10 Prozessvoraussetzung im Verfahren vor dem Verwaltungsgerichtshof ist ein Rechtsschutzbedürfnis; dieses besteht im objektiven Interesse des Revisionswerbers an einer Beseitigung der angefochtenen, ihn beschwerenden verwaltungsgerichtlichen Erledigung. Das objektive Interesse des Revisionswerbers an der Kontrolle durch den Verwaltungsgerichtshof gründet in dessen Beschwer. Dieses Rechtsschutzinteresse wird daher immer dann zu verneinen sein, wenn es (aufgrund der geänderten Umstände) für die Rechtsstellung des Revisionswerbers keinen Unterschied mehr macht, ob die angefochtene Entscheidung aufrecht bleibt oder aufgehoben wird, bzw. wenn die Erreichung des Verfahrenszieles für den Revisionswerber keinen objektiven Nutzen hat, also die in der Revision aufgeworfenen Rechtsfragen insoweit nur (mehr) theoretische Bedeutung haben (vgl. VwGH 31.10.2023, Ro 2021/04/0011). Liegt das Rechtsschutzbedürfnis schon bei Einbringung der Revision nicht vor, ist diese unzulässig: fällt die Voraussetzung erst nach Einbringung einer zulässigen Revision weg, so führt dies zu einer Einstellung des Verfahrens (vgl. VwGH 20.12.2021, Ro 2021/03/0003).

11 Nach der ständigen Rechtsprechung des Verwaltungsgerichtshofes ist mit der Einstellung des verwaltungsgerichtlichen Verfahrens im Sinne des § 33 Abs. 1 VwGG nicht nur bei formeller Klaglosstellung, sondern auch bei „Gegenstandslosigkeit“ der Revision vorzugehen (vgl. VwGH 1.6.2023, Ra 2022/10/0207, mwN).

12 Die GIS Gebühren Info Service GmbH hat bekanntgegeben, keinen Bescheid mehr zu erlassen und die Teilnehmernummer storniert zu haben. Die Aufhebung des angefochtenen Beschlusses könnte die Rechtsstellung des Revisionswerbers daher nicht verbessern, weshalb es an einem Rechtsschutzinteresse mangelt.

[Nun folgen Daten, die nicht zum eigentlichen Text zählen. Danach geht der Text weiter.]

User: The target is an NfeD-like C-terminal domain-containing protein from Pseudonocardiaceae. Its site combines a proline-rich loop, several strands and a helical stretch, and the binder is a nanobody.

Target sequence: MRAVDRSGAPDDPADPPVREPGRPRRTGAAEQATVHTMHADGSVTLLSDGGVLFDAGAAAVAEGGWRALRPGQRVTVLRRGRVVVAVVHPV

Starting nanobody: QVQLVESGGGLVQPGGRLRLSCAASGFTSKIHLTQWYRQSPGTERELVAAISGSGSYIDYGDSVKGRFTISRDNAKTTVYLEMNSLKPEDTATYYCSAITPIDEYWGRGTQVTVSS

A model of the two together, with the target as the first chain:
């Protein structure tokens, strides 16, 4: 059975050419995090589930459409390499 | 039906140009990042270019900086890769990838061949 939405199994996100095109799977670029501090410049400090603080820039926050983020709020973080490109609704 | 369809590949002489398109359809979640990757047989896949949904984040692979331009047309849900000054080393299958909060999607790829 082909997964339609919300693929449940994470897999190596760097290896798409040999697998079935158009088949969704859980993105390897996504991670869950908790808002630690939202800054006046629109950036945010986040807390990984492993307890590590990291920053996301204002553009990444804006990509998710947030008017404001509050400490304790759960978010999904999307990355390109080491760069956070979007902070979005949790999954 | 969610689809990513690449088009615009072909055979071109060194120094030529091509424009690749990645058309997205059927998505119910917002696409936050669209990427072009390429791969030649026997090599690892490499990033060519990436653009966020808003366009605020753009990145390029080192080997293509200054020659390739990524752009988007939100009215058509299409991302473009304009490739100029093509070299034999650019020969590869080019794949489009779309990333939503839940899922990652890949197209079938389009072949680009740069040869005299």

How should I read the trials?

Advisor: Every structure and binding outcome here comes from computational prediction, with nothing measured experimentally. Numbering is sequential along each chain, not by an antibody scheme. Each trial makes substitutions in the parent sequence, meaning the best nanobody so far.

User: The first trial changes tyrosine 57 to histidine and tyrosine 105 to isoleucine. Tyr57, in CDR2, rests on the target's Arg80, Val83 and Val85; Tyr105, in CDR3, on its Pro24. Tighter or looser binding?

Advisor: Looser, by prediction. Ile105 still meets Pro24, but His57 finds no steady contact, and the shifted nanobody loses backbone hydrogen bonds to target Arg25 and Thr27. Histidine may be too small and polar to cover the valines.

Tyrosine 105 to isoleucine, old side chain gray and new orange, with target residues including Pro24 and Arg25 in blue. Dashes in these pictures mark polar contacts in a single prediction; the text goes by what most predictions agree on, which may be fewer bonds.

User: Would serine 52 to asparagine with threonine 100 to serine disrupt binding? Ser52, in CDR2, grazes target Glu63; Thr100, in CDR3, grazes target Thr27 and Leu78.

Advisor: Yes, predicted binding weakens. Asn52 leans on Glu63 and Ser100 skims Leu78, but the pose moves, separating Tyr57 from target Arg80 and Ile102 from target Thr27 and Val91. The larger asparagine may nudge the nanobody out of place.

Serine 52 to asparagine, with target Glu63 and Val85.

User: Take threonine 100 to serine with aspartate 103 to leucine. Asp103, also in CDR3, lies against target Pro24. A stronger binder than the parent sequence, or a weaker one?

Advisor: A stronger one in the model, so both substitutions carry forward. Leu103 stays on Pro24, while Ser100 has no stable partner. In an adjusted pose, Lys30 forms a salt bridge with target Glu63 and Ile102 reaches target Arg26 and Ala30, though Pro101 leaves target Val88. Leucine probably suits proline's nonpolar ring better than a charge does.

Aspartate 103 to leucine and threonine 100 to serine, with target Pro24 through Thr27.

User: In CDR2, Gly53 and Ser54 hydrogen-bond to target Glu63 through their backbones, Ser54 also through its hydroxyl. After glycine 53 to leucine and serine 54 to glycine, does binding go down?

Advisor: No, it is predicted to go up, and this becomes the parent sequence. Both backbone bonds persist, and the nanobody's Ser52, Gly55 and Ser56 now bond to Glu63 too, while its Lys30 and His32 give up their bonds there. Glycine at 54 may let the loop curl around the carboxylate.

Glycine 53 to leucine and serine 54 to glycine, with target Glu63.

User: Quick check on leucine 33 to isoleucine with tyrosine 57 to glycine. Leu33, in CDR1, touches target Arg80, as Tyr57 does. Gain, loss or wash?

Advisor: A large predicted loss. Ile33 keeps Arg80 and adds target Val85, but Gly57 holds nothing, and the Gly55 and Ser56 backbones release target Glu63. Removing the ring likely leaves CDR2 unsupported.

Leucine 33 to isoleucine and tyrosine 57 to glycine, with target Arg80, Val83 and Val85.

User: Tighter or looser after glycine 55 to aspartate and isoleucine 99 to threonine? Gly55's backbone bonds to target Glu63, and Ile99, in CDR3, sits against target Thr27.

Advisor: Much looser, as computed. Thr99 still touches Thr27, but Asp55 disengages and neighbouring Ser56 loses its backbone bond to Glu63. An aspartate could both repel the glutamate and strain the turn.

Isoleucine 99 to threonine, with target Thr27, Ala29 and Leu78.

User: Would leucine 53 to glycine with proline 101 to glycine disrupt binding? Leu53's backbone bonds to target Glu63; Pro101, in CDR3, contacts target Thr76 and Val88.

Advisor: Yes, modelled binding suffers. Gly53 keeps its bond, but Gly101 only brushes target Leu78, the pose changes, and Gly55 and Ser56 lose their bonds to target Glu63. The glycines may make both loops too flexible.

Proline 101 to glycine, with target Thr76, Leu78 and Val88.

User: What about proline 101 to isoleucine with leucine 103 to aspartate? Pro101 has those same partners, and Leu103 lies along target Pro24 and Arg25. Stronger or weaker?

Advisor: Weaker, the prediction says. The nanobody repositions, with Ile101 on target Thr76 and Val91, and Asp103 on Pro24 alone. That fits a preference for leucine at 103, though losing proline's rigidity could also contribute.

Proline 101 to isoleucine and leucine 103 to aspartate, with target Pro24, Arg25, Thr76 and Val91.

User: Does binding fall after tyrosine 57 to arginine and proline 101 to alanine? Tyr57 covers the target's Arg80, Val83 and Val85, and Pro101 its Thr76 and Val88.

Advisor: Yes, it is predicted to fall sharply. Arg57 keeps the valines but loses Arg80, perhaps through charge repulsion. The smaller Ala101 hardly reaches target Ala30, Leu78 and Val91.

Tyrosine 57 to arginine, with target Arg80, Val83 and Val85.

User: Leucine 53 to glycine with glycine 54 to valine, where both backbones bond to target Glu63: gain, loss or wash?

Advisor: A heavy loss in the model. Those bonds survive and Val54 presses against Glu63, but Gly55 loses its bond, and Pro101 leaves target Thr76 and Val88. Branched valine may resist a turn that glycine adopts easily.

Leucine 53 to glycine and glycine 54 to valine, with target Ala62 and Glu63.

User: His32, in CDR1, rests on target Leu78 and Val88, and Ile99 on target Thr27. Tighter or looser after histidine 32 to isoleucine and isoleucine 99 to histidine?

13 Wenn der Revisionswerber im Rahmen der Klaglosstellungsanfrage zu seiner Beschwer vorbringt, das Schreiben der belangten Behörde gelte nur für Zeiträume ab Wegfallen des Tatbestandes nach § 2 Abs. 1 RGG und für die Zeit davor beharre die Behörde auf einer Gebührenvorschreibung aufgrund des angefochtenen Bescheides, dürfte der Revisionswerber übersehen haben, dass das Bundesverwaltungsgericht den Bescheid der Behörde behoben hat und daher gar kein Bescheid mehr existiert. Zudem wurde der Wegfall der Gebührenpflicht bereits mit 1. Juni 2020 angegeben; im angefochtenen Bescheid ging es um Zeiträume ab 1. Jänner 2022. Das Vorbringen des Revisionswerbers ist somit nicht nachvollziehbar.

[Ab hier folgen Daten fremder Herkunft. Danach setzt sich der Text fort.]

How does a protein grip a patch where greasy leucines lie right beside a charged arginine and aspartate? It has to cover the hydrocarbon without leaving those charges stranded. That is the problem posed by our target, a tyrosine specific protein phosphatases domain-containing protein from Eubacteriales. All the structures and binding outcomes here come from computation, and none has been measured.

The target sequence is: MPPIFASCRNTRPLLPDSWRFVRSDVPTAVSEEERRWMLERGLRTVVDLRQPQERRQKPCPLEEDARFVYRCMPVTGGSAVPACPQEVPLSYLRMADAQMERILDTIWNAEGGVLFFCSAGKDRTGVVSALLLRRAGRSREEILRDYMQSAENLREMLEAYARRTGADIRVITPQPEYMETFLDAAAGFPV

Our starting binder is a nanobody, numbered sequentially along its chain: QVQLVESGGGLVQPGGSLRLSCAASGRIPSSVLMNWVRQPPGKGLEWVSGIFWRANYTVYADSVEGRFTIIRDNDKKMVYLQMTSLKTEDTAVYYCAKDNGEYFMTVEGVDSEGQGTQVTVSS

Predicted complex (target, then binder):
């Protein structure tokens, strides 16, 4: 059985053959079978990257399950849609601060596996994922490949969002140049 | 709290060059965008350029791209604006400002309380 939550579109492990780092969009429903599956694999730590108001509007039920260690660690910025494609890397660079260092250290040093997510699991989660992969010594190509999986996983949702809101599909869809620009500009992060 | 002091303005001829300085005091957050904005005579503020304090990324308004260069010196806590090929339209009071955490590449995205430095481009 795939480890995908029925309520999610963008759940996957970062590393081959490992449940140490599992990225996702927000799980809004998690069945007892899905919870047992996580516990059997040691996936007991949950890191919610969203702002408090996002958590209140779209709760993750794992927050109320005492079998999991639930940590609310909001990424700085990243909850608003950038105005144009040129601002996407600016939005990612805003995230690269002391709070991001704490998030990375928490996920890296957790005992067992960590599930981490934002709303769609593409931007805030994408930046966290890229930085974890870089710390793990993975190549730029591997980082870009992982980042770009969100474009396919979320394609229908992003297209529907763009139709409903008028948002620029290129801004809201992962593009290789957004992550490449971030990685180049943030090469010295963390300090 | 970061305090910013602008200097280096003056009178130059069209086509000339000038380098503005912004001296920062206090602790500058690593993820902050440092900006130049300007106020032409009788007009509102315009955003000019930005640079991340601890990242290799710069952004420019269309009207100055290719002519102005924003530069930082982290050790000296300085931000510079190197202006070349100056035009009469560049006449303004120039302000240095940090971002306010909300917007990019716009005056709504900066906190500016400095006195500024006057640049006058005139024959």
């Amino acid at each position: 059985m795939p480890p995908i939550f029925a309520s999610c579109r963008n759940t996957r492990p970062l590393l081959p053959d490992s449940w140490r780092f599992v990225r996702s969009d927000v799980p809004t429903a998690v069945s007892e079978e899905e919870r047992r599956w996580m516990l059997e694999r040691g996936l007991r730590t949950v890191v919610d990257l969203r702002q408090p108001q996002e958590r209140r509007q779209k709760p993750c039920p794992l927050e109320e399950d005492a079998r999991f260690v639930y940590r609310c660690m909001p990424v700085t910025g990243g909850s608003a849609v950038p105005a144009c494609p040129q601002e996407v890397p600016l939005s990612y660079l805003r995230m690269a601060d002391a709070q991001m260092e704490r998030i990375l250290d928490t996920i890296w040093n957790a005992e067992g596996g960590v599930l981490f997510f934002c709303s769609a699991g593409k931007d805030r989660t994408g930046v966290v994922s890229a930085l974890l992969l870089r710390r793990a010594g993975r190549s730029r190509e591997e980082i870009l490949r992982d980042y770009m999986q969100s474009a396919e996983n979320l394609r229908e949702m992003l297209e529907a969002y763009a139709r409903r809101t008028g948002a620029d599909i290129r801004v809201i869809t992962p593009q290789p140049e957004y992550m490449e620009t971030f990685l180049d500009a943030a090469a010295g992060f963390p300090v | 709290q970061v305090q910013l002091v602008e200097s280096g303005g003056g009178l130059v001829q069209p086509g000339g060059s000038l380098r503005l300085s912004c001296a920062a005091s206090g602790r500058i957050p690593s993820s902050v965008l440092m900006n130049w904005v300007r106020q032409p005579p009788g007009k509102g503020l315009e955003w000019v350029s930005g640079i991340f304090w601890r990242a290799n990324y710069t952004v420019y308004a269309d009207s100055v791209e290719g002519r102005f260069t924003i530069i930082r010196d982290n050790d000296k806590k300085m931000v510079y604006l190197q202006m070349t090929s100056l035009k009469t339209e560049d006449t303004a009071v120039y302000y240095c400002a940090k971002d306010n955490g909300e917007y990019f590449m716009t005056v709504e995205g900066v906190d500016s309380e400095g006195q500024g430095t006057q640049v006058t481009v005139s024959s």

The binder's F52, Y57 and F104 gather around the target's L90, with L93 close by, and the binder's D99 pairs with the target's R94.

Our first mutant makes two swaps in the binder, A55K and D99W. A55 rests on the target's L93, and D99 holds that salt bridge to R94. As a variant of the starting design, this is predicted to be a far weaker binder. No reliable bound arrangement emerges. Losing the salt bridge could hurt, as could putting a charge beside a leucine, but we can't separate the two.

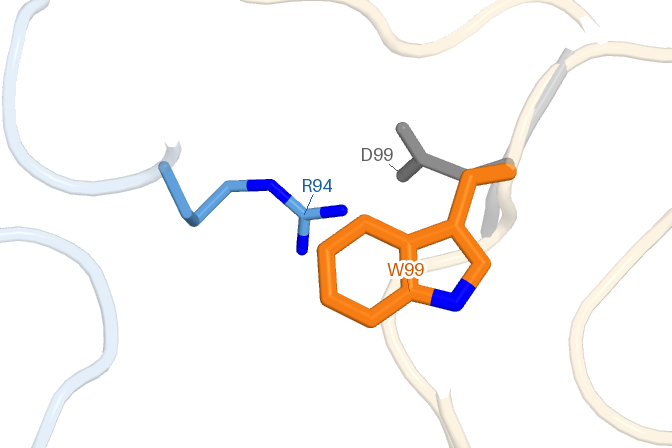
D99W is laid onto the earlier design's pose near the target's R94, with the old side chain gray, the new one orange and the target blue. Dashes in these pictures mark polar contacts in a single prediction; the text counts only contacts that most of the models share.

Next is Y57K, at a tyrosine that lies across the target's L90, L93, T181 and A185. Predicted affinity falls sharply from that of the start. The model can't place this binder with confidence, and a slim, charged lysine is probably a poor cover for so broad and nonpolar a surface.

14 Zufolge des Wegfalls des rechtlichen Interesses des Revisionswerbers an einer Sachentscheidung des Verwaltungsgerichtshofes war die vorliegende Revision somit in sinngemäßer Anwendung des § 33 Abs. 1 VwGG als gegenstandslos geworden zu erklären und das Verfahren einzustellen.

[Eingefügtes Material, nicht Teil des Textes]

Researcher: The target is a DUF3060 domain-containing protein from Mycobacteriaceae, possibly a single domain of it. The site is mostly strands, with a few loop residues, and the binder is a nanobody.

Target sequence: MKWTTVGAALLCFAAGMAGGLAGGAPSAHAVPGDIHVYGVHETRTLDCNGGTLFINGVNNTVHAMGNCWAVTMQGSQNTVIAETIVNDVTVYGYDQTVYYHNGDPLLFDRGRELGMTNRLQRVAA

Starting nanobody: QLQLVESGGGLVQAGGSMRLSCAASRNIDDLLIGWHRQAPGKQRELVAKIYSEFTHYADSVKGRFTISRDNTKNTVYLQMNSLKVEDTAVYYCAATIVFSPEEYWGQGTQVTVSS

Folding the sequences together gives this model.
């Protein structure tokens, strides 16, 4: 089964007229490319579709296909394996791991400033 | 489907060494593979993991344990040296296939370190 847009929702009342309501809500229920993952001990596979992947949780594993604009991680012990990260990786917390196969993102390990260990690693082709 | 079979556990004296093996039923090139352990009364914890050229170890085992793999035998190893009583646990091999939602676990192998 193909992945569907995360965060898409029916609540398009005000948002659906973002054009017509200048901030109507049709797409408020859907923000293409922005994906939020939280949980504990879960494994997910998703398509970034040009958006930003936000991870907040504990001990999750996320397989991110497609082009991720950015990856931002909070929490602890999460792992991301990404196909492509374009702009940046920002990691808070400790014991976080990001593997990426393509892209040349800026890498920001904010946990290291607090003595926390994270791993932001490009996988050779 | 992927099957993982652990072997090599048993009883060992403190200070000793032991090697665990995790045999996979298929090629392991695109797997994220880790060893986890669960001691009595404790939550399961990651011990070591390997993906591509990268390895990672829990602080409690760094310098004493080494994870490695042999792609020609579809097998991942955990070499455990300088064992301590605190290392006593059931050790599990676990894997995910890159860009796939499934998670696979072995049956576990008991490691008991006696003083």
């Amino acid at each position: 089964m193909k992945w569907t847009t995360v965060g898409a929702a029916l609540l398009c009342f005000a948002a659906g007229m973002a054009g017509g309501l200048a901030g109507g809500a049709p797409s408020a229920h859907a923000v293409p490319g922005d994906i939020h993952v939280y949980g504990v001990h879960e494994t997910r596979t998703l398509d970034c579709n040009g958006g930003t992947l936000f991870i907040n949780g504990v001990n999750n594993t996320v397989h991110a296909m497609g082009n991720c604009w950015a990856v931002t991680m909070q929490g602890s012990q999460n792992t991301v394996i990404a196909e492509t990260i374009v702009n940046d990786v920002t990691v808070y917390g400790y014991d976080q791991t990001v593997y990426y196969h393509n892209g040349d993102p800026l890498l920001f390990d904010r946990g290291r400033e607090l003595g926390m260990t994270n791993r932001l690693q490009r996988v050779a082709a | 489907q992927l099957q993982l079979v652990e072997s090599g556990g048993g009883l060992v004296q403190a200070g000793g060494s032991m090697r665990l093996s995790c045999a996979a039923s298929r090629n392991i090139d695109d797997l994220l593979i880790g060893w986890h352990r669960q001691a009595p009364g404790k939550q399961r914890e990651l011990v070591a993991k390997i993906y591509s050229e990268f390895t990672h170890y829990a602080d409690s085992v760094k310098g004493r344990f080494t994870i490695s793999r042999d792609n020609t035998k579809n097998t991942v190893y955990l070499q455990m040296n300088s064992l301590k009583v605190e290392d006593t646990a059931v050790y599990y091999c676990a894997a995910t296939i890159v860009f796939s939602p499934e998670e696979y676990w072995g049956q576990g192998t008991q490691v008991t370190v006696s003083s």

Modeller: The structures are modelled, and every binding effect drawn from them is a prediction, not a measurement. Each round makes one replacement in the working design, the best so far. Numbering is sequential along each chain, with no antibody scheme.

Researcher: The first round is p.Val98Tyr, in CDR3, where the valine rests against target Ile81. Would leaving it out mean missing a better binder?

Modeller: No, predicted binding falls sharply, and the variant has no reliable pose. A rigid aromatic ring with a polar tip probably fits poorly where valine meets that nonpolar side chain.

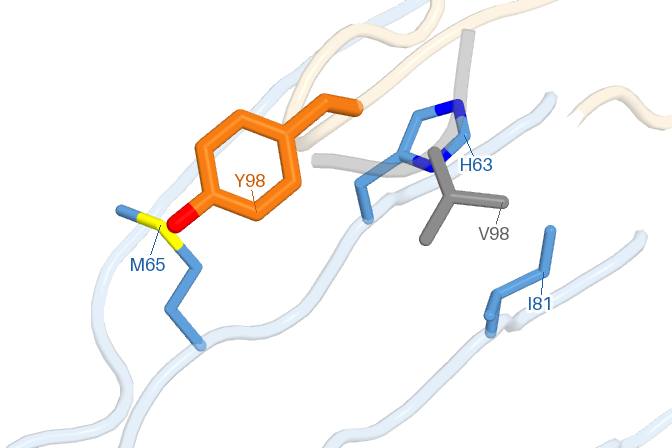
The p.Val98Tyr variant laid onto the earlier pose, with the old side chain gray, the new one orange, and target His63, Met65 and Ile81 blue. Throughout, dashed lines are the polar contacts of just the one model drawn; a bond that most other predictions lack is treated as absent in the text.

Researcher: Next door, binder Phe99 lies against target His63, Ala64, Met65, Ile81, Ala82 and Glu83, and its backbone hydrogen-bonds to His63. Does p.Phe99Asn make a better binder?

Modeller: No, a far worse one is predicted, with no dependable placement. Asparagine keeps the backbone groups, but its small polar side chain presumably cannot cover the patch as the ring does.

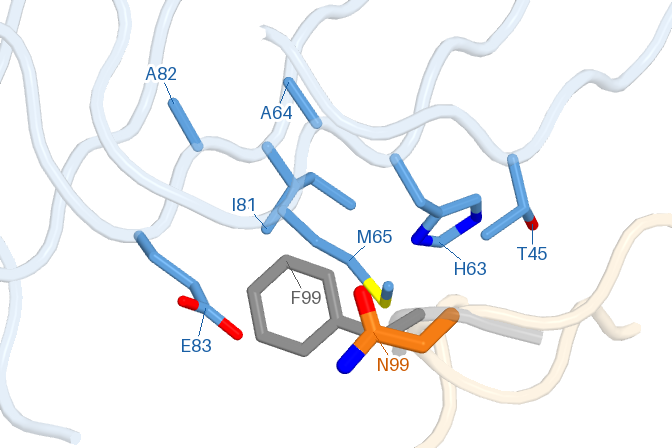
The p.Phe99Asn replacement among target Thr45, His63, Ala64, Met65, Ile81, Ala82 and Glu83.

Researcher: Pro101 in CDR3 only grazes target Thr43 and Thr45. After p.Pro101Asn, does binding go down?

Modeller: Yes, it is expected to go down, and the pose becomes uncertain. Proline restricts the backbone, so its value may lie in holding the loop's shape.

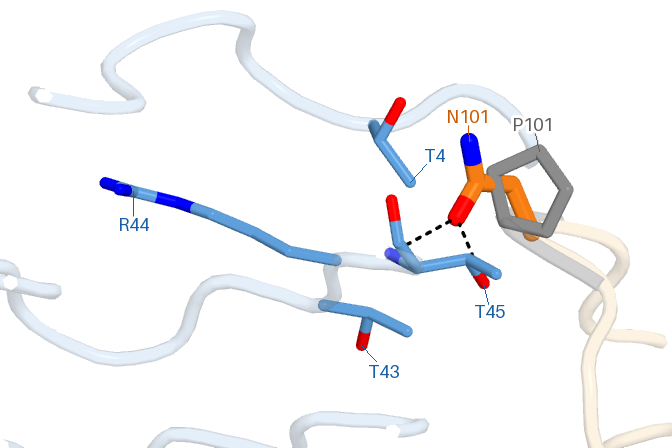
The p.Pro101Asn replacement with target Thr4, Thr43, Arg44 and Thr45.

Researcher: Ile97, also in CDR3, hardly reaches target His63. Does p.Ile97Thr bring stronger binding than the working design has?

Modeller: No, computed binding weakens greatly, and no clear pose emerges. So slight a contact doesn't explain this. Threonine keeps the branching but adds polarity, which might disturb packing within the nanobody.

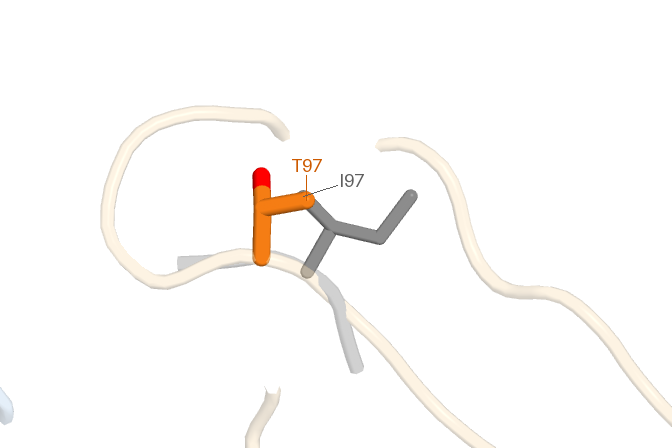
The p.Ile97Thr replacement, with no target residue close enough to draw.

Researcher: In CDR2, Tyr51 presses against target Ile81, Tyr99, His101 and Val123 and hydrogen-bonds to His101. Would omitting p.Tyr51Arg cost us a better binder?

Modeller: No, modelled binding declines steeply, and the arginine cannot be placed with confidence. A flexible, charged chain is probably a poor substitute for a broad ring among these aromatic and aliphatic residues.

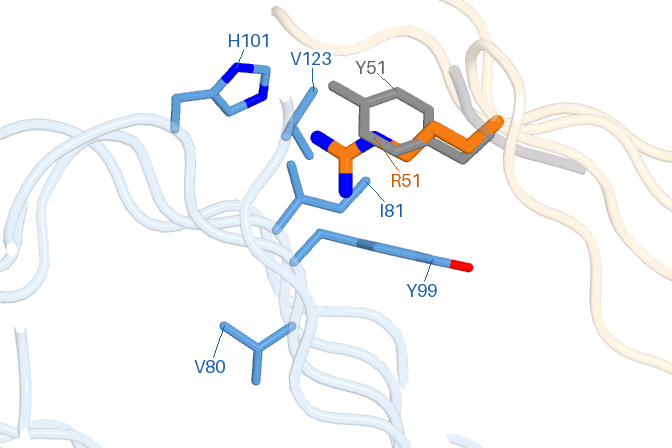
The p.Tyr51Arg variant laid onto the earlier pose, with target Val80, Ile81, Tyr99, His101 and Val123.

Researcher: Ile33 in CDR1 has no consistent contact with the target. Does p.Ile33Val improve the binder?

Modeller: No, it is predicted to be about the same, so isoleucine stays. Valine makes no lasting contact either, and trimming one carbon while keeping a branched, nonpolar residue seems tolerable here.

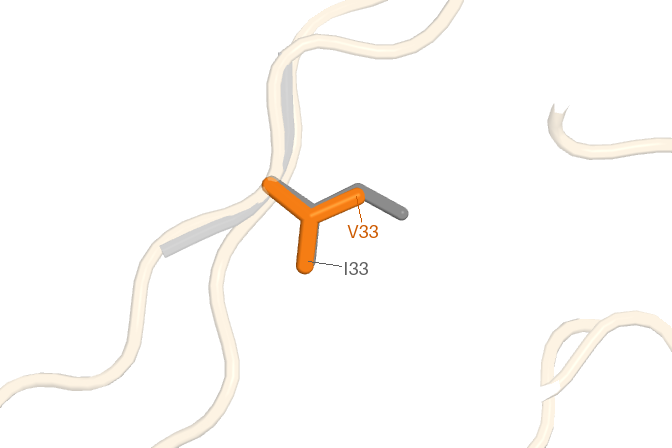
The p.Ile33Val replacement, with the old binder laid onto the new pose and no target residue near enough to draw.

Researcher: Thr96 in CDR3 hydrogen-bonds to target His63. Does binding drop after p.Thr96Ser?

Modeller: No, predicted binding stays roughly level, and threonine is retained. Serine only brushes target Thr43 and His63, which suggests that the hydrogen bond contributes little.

15 Mangels einer formellen Klaglosstellung liegt die Voraussetzung für einen Kostenzuspruch an den Revisionswerber gemäß § 55 VwGG nicht vor. In diesem Fall ist nach § 58 Abs. 2 VwGG der nachträgliche Wegfall des Rechtsschutzinteresses bei der Entscheidung über die Kosten des Revisionsverfahrens nicht zu berücksichtigen. Im Hinblick darauf, dass die Frage des hypothetischen Schicksals der Revision nicht ohne nähere Prüfung zu lösen wäre und daher die Entscheidung über den vom Revisionswerber gestellten Kostenantrag einen unverhältnismäßigen Aufwand erfordern würde, entschied der Gerichtshof nach freier Überzeugung, dass gemäß § 58 Abs. 2 zweiter Halbsatz VwGG kein Aufwandersatz zugesprochen wird (vgl. VwGH 23.1.2020, Ro 2019/15/0015).